Yale has joined a $10 million computer science initiative that seeks to eliminate one of the major sources of flaws in computer software by applying formal logic to critical software developing tools.

The initiative will pave the way for a world even more reliant on secure computer technology in fields ranging from cryptography to transportation, said Benjamin Pierce, professor of computer science at the University of Pennsylvania and a member of the project. The five-year initiative involves researchers from Princeton, MIT and the University of Pennsylvania, and is funded by the National Science Foundation.

According to Adam Chlipala, a computer science professor at MIT who is involved with the project, said the project, known as DeepSpec, addresses specifications. A part of computer systems, specifications are written instructions for what actions a piece of software is meant to perform, as tools for developers working on other components of a piece of software. These descriptions are generally written in layman terms and can range from relatively brief documents to thousands of pages of instructions.

He added that errors in software development sometime come up when the specifications are imperfect descriptions of a program’s structure and function, leading to improper interrelations among software components.

“Significant correctness problems can result when components A and B connect to each other, but the authors of A and B have made different assumptions about how that interface works,” Chlipala said.

Yale computer science professor Zhong Shao, who is involved in the project, said that a mismatch between the software of a system and its specifications is one of the three primary sources of errors and bugs in computer systems. The other two are hardware and software.
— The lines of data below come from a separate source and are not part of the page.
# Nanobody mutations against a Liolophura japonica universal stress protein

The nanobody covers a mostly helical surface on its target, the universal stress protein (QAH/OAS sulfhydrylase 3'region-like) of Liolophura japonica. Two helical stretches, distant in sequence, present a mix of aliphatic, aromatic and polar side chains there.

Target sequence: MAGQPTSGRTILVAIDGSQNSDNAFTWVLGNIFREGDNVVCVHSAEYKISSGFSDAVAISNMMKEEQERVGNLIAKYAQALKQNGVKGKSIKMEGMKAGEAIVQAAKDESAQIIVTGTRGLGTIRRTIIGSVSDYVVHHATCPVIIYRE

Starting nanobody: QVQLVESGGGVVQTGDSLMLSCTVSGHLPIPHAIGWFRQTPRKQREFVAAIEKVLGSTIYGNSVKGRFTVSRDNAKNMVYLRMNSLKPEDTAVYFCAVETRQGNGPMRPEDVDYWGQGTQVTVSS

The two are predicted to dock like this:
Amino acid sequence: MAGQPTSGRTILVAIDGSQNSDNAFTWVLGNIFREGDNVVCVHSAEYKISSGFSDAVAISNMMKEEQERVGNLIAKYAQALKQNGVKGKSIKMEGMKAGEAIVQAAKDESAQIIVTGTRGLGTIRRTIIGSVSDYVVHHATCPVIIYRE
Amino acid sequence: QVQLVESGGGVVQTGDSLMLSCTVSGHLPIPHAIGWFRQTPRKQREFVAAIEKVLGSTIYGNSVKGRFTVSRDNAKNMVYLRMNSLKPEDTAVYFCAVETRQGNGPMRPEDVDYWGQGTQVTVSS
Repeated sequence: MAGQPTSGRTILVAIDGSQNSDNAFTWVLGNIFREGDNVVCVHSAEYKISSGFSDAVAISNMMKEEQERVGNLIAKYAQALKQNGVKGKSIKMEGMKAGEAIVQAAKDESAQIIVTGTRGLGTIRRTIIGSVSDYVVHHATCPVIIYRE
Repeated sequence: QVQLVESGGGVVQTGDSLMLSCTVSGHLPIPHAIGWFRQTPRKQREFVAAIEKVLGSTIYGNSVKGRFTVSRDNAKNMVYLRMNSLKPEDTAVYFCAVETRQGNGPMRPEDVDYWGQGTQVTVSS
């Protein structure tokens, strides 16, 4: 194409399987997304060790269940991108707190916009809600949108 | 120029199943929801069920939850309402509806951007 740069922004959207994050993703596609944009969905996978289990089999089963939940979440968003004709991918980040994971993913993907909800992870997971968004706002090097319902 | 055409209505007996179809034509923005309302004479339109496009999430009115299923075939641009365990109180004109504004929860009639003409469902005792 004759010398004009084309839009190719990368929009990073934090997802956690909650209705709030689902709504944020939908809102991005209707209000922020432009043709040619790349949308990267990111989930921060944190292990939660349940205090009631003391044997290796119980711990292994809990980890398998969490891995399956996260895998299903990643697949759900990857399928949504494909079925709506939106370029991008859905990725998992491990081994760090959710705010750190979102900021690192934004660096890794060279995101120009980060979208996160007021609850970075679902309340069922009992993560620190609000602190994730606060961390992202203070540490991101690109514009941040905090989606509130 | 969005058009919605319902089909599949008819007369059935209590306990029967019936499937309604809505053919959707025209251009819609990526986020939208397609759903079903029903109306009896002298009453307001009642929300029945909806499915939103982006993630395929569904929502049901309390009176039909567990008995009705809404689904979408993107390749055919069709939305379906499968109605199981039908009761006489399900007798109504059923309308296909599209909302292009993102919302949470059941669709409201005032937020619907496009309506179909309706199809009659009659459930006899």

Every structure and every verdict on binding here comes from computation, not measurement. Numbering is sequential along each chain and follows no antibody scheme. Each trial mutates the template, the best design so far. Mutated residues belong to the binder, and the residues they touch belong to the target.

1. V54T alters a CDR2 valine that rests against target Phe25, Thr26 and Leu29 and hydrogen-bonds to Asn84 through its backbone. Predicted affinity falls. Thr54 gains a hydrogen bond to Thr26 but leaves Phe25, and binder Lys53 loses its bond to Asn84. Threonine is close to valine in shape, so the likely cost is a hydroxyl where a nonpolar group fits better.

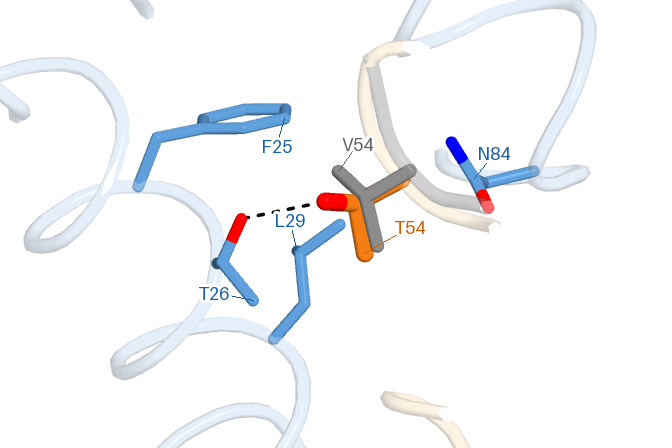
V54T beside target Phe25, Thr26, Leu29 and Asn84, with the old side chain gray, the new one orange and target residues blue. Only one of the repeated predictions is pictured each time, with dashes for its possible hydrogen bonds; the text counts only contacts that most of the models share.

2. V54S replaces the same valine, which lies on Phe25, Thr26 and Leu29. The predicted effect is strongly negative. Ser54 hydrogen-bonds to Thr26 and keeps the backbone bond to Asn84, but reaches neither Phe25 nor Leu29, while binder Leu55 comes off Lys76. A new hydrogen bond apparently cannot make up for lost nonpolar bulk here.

“Bugs in hardware could come from physical material which we cannot completely eliminate; bugs in specifications may always exist because it is written by humans — we cannot always know exactly what a human wants,” Shao said. “Bugs in software, however, refer to the gap between the software and the specifications.”

The team is working to develop a successful link between specifications and software grounded in formal, provable logic, Chlipala explained. This link would ensure that any of the intended functions of a piece of software is true with certainty. Their project, using a method known as deep specification, seeks to prove that the specifications of a piece of software are precisely aligned with the software’s function, eliminating any possibility of error due to lack of clarity.

Chlipala added that this process does not eliminate the possibility that software developers simply chose the wrong specifications — only that the specifications that were chosen are met with certainty.

Pierce said that by putting these specifications in the language of formal logic through deep specification, developers are able to create new functionality for software specifications.

“Specifications have been an integral part of the software development process for decades — what we’re interested in is a class of specifications that is more powerful than many of the specifications that have been used in the past,” Pierce said. “Specifications are software, not in the sense that we run them but in the sense that they require the same thought process and the same methodology as the software that we do run.”

This deep specification process opens up several valuable opportunities for computer scientists in the future. Pierce said a cryptography program created using formal language under deep specification would be confirmed with absolute certainty to fulfill all of its objectives. As a result, the cryptography program would be much harder to crack and would not have an unexpected hole in its security. The certainty provided by deep specification is a step above random testing, a previous software development standard, where the program is tested in thousands or even millions of scenarios, but cannot be confirmed with certainty.

Shao said that this level of certainty provided by deep specification is necessary for the growing ways that society uses computer programs, from banking to self-driving cars. Even the slim possibility of error in these scenarios, he said, is unacceptable.

Shao added that other forms of error are still possible even if a piece of software is worked on using deep specification. If the underlying hardware is flawed or if the proof-based specifications do not cover every attribute of the desired software, then there could be errors in the final product regardless of the form of specification used.

“Deep specification can state that certain kinds of flaws are not present in code, but it is always possible that the specification author forgot to include a particular kind of problem,” Chlipala said. “A program might have a perfectly good proof that it meets one specification, and yet that specification might not have been the right one to choose, because it is too weak.”

Chlipala added that one of the projects within DeepSpec will be to develop ways to mitigate risks in poorly chosen specifications, including more precise forms of wording and improved formatting, organization or specifications.

Yale’s participation in the DeepSpec program will bring expertise in operating systems, Pierce said. Shao is involved in the creation of CertiKOS, an operating system grounded in formal proofs that ensure that certain forms of errors are eliminated. This operating systems expertise, Pierce added, would supplement MIT’s strength in hardware specifications, and Penn’s and Princeton’s focus on code compilers, a tool for converting written code into the material that computers use to function.

Pierce added that this collaborative program has a substantial educational component. The developments will be open source and shared through events on each of the campuses involved in DeepSpec.

The $10 million grant funding this research is part of the National Science Foundation’s Expeditions in Computing program.